Onside Law LLP is located at 642a Kings Road, London, SW6 2DU, a regulated body (the firm).
Short summary of decision
We have fined the firm for allowing money to be paid through its client account in circumstances where there was no sufficient underlying regulated activity.
Facts of the misconduct
On 1 November 2022, the firm reported to the SRA that it may have breached the accounts rules in respect of payments made in and out of its client account on one client matter.
In June 2021, the firm had been instructed by a long-standing corporate client to provide advice on the sale of its minority shareholding in another company.
The firm had provided only very limited advice on the transaction. Despite this, it had received and paid out $4,137,247.13 through its client account.
The firm had subsequently become aware that some of this money did not belong to its client but had been received for and paid out to a third party (for whom it did not act).
It was found that:
- On 9 July 2021, the firm accepted $4,137,247.13 into its client account when there was no sufficient underlying regulated activity.
- On 22 July 2021, the firm paid $400,000 from its client account to a third party who was not a client of the firm.
- Between 14 July 2021 and 22 July 2021, the firm paid $3,737,247.13 out of its client account in circumstances where there was no sufficient underlying regulated activity.
- In doing so, the firm breached rule 3.3. of the SRA Accounts Rules 2019 and Principle 2 of the SRA Principles 2019.
Decision on sanction
The firm was directed to pay a financial penalty of £36,517 and ordered to pay costs of £600.
It was decided that a financial penalty was an appropriate and proportionate sanction.
This was because, by reference to the factors in the SRA Enforcement Strategy:
- The findings were of greater than moderate seriousness.

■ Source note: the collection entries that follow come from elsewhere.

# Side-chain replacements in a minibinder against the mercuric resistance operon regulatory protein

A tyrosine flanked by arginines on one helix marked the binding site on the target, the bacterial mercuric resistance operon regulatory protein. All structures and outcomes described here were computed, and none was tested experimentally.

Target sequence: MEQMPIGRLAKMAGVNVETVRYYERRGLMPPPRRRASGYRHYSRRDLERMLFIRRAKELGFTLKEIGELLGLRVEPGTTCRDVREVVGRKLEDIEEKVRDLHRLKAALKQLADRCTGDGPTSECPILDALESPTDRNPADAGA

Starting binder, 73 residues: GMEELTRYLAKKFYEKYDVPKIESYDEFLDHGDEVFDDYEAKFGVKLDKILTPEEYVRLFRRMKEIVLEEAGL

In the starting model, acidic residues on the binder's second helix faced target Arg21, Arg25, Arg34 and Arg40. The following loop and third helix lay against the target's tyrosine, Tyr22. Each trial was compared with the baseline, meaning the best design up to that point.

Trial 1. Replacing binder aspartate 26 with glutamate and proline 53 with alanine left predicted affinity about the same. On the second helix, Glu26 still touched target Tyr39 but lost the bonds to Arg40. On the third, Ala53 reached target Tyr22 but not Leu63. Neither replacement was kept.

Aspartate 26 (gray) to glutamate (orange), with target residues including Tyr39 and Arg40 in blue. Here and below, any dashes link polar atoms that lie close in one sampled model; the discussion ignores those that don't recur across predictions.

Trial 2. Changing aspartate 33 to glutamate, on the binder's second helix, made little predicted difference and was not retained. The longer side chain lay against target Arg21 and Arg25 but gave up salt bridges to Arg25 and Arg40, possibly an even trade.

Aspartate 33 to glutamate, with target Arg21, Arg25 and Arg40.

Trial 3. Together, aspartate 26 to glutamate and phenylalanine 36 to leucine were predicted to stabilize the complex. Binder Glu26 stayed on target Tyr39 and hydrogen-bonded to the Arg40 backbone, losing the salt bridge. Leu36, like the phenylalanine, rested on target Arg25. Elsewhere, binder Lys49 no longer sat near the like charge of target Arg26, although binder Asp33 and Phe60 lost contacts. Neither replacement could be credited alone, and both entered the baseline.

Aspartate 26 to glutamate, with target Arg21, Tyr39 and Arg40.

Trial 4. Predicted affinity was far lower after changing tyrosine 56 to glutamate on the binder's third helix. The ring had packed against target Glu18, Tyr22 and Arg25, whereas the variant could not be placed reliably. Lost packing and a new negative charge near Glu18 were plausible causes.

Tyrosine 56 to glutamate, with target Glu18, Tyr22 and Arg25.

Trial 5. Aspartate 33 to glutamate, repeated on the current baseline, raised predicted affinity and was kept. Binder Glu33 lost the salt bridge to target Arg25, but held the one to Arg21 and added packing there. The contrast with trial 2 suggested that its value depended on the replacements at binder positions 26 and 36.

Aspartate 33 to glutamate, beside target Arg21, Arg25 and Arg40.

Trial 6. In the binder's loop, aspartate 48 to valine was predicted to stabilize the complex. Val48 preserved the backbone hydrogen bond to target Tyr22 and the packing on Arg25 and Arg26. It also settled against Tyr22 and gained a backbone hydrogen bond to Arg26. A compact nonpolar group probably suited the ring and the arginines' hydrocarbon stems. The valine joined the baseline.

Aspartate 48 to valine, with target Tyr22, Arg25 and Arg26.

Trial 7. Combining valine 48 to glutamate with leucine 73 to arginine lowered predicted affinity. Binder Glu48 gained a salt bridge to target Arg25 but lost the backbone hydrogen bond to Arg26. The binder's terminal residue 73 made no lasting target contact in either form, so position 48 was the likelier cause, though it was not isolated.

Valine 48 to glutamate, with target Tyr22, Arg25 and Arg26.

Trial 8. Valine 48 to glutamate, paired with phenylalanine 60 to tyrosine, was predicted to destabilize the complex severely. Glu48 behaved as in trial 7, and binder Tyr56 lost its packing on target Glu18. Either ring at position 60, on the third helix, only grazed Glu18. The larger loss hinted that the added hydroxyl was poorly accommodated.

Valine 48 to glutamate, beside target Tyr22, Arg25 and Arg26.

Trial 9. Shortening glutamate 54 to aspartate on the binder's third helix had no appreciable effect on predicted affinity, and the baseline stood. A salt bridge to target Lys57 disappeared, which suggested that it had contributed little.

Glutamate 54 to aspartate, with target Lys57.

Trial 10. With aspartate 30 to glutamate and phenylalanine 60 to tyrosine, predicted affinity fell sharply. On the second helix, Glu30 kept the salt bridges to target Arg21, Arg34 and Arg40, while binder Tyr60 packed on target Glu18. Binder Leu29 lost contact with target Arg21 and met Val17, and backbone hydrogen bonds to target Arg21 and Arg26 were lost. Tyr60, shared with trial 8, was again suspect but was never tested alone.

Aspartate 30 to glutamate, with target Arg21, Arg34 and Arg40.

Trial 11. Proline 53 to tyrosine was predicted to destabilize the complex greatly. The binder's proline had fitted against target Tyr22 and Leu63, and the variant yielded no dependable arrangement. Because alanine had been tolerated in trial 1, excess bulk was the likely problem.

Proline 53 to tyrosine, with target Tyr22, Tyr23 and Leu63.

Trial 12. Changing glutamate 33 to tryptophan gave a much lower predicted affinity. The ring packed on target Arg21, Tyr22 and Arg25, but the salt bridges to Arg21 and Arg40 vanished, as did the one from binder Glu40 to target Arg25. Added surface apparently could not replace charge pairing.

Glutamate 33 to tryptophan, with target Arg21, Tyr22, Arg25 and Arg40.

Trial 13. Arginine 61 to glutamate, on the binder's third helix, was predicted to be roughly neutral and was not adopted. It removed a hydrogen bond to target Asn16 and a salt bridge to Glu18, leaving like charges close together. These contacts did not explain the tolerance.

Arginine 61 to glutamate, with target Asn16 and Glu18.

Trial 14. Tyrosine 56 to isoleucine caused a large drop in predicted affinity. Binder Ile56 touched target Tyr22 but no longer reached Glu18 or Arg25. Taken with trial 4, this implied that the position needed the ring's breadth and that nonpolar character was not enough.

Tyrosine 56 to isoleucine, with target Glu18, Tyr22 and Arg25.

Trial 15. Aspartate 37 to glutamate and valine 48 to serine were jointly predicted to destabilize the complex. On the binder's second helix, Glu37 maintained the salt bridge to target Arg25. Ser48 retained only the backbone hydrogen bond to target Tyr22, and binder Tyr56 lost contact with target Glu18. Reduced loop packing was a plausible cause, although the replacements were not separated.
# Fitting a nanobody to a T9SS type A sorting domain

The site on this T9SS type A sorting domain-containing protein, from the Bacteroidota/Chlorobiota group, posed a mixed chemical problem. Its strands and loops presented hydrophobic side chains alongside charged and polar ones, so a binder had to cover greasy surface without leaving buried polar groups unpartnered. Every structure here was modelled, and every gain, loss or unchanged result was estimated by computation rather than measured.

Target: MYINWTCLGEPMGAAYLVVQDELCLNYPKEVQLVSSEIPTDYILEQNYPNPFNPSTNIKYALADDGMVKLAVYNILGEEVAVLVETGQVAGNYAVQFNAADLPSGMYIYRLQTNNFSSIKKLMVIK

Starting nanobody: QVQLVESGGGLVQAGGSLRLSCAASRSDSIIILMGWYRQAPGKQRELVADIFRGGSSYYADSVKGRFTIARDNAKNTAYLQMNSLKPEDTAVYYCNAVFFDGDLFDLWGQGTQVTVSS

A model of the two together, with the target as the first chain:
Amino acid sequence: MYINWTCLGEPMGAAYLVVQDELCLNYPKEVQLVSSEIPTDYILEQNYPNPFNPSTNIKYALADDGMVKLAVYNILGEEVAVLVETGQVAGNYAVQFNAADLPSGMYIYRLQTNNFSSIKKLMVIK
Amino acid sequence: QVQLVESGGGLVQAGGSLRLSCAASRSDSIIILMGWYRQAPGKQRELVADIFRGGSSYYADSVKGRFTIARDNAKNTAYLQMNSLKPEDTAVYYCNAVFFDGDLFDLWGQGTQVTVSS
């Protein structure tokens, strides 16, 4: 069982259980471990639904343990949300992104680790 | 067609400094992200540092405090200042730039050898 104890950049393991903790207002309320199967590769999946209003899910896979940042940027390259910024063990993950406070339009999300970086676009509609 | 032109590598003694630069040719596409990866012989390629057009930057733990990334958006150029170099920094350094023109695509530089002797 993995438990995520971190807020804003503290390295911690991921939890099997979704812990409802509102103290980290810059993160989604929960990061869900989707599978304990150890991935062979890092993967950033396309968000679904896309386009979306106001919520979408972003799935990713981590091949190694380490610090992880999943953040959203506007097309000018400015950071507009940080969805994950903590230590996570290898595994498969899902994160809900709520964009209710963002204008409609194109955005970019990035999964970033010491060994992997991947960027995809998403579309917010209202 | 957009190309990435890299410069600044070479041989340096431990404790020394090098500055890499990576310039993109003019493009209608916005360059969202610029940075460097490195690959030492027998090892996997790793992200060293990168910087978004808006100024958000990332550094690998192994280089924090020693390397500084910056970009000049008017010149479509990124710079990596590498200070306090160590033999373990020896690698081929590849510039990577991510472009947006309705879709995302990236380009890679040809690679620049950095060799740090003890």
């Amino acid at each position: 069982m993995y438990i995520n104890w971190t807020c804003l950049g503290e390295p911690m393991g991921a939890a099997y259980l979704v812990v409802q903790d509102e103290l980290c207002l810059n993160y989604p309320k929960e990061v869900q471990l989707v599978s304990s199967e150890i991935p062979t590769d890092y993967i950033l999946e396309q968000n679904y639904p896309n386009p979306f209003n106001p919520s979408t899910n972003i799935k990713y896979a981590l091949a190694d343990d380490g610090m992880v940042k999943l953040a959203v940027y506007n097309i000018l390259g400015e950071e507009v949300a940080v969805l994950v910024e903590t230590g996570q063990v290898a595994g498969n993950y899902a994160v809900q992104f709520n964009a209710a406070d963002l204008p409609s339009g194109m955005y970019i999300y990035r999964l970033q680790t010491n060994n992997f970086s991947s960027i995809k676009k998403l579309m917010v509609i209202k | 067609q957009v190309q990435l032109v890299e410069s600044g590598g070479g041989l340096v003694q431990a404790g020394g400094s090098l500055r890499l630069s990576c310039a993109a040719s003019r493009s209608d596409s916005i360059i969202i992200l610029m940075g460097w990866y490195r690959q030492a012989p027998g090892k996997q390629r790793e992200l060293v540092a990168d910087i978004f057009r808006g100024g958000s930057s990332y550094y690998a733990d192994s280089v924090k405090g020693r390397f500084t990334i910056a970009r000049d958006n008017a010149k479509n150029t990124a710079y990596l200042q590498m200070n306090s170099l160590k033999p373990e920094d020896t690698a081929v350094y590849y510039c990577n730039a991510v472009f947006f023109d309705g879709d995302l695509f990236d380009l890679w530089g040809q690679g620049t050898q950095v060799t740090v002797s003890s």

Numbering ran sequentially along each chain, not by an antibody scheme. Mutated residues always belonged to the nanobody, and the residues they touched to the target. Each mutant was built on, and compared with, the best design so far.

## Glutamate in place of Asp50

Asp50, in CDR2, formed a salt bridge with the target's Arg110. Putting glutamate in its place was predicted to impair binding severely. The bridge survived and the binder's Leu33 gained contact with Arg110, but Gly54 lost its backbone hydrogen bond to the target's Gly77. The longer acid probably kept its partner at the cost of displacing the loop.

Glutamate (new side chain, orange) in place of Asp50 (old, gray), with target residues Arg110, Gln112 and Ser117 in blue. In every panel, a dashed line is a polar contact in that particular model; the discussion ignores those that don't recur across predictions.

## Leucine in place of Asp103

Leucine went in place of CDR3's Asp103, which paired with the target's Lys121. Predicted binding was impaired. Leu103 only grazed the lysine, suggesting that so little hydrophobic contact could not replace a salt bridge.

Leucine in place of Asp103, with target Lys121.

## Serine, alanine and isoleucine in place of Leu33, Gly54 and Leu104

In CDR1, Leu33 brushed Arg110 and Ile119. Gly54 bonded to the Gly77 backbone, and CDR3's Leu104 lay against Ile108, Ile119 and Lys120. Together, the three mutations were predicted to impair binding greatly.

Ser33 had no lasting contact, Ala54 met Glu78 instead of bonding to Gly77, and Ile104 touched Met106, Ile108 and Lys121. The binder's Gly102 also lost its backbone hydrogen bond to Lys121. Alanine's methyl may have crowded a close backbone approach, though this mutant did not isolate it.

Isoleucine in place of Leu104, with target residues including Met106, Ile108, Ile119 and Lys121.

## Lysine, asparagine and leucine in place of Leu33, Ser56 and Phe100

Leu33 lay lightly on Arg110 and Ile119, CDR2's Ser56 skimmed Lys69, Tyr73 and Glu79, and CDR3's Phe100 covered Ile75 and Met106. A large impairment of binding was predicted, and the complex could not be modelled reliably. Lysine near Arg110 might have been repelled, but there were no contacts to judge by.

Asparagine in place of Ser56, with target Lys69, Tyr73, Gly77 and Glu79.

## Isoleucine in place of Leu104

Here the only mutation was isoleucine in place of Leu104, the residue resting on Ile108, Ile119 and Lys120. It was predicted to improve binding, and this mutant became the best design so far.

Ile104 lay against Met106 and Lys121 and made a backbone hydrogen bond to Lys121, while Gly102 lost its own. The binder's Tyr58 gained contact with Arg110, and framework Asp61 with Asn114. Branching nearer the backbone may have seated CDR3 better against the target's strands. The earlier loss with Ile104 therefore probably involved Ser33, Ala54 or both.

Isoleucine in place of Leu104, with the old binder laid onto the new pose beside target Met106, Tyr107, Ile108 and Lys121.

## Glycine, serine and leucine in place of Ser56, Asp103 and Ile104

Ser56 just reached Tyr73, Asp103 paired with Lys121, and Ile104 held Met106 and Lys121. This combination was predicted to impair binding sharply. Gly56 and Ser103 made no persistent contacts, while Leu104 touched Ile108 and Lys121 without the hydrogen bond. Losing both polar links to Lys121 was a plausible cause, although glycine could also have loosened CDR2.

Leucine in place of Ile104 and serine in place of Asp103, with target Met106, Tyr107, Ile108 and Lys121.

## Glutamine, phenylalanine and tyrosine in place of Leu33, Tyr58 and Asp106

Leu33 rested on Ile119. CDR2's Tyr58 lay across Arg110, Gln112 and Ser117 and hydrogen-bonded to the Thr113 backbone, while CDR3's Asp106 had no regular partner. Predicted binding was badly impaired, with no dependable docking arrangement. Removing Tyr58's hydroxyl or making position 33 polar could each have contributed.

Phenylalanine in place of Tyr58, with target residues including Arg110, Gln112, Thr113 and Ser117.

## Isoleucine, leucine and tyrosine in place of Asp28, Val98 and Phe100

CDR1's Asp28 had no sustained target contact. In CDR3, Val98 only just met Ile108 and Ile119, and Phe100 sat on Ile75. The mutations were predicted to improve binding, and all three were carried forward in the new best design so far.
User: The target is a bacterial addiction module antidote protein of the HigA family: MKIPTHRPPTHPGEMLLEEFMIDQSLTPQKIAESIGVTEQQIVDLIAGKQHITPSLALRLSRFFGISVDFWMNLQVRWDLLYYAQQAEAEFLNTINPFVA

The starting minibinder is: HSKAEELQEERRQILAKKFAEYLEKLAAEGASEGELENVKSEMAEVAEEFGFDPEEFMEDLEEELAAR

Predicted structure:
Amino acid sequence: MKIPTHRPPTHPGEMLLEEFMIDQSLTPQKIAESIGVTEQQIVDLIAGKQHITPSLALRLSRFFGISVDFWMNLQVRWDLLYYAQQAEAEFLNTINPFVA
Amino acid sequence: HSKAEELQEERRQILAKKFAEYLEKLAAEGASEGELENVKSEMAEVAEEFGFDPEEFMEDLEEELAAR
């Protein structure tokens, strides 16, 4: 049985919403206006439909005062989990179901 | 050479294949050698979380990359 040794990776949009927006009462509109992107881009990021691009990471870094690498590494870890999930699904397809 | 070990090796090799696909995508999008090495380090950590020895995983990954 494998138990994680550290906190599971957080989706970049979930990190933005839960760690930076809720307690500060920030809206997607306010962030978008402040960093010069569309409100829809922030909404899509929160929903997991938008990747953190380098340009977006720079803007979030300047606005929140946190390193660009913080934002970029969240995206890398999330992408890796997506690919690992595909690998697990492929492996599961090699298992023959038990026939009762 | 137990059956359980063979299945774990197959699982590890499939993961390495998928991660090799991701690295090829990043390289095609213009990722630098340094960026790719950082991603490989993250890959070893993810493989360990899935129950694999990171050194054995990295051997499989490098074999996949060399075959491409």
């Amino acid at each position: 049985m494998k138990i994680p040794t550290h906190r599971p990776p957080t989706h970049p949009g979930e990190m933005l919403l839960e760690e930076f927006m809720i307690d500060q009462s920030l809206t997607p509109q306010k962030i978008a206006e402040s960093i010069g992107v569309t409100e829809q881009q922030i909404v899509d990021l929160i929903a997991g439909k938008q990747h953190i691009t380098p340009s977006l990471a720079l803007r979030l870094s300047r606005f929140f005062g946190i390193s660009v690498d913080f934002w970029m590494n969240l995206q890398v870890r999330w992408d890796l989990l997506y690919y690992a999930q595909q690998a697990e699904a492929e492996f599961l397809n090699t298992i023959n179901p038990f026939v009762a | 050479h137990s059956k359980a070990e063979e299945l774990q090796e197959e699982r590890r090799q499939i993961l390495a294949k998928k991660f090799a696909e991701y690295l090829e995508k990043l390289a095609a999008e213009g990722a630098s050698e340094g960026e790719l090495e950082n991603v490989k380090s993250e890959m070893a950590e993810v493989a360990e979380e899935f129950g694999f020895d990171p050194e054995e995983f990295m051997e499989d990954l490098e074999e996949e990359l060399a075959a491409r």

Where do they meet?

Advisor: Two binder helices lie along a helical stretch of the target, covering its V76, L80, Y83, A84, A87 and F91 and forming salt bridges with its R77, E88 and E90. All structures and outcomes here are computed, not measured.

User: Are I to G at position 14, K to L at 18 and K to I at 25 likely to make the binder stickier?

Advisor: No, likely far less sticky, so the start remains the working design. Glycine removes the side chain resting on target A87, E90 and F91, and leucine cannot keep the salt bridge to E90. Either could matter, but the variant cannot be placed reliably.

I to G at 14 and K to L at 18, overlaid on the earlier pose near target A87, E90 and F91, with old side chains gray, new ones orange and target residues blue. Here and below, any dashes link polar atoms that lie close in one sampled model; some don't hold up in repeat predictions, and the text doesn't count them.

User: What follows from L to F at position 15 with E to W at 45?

While there may have been an argument for agreeing to act for a long-standing client at first, by the time the money was paid into the firm’s client account it was apparent that very little work had been done.
- The firm’s conduct involved breaches of principles and rules which were designed to mitigate misuse of the client account and encourage and protect the trust in the profession. This conduct, inherently, has the potential to cause harm, whether or not such harm occurred in this specific context or not.
- Any lesser sanction would not provide a credible deterrent to the firm, and others. A credible deterrent plays a key role in maintaining professional standards and upholding public confidence.
In mitigation, there was no evidence of lasting harm to consumers or third parties and there was no allegation that the firm or any of its members had acted dishonestly or without integrity.
In view of the above, the firm’s conduct was placed in conduct band B which has a financial penalty bracket of between 0.4% and 1.2%. Its conduct was placed in the middle of this bracket given:
Aggravating factors
- The misconduct involved the misuse of the client account
- Mitigating factors
- This was an isolated incident
- The firm had expressed insight.
- No vulnerable clients were involved or put at risk.
The financial penalty was reduced by 30% in recognition of the fact that the firm had self-reported the conduct to the SRA, co-operated with the investigation and made some admissions in respect of the allegations.
SRA Accounts Rules 2019
Rule 3.3 You must not use a client account to provide banking facilities to clients or third parties. Payments into, and transfers or withdrawals from a client account must be in respect of the delivery by you of regulated services.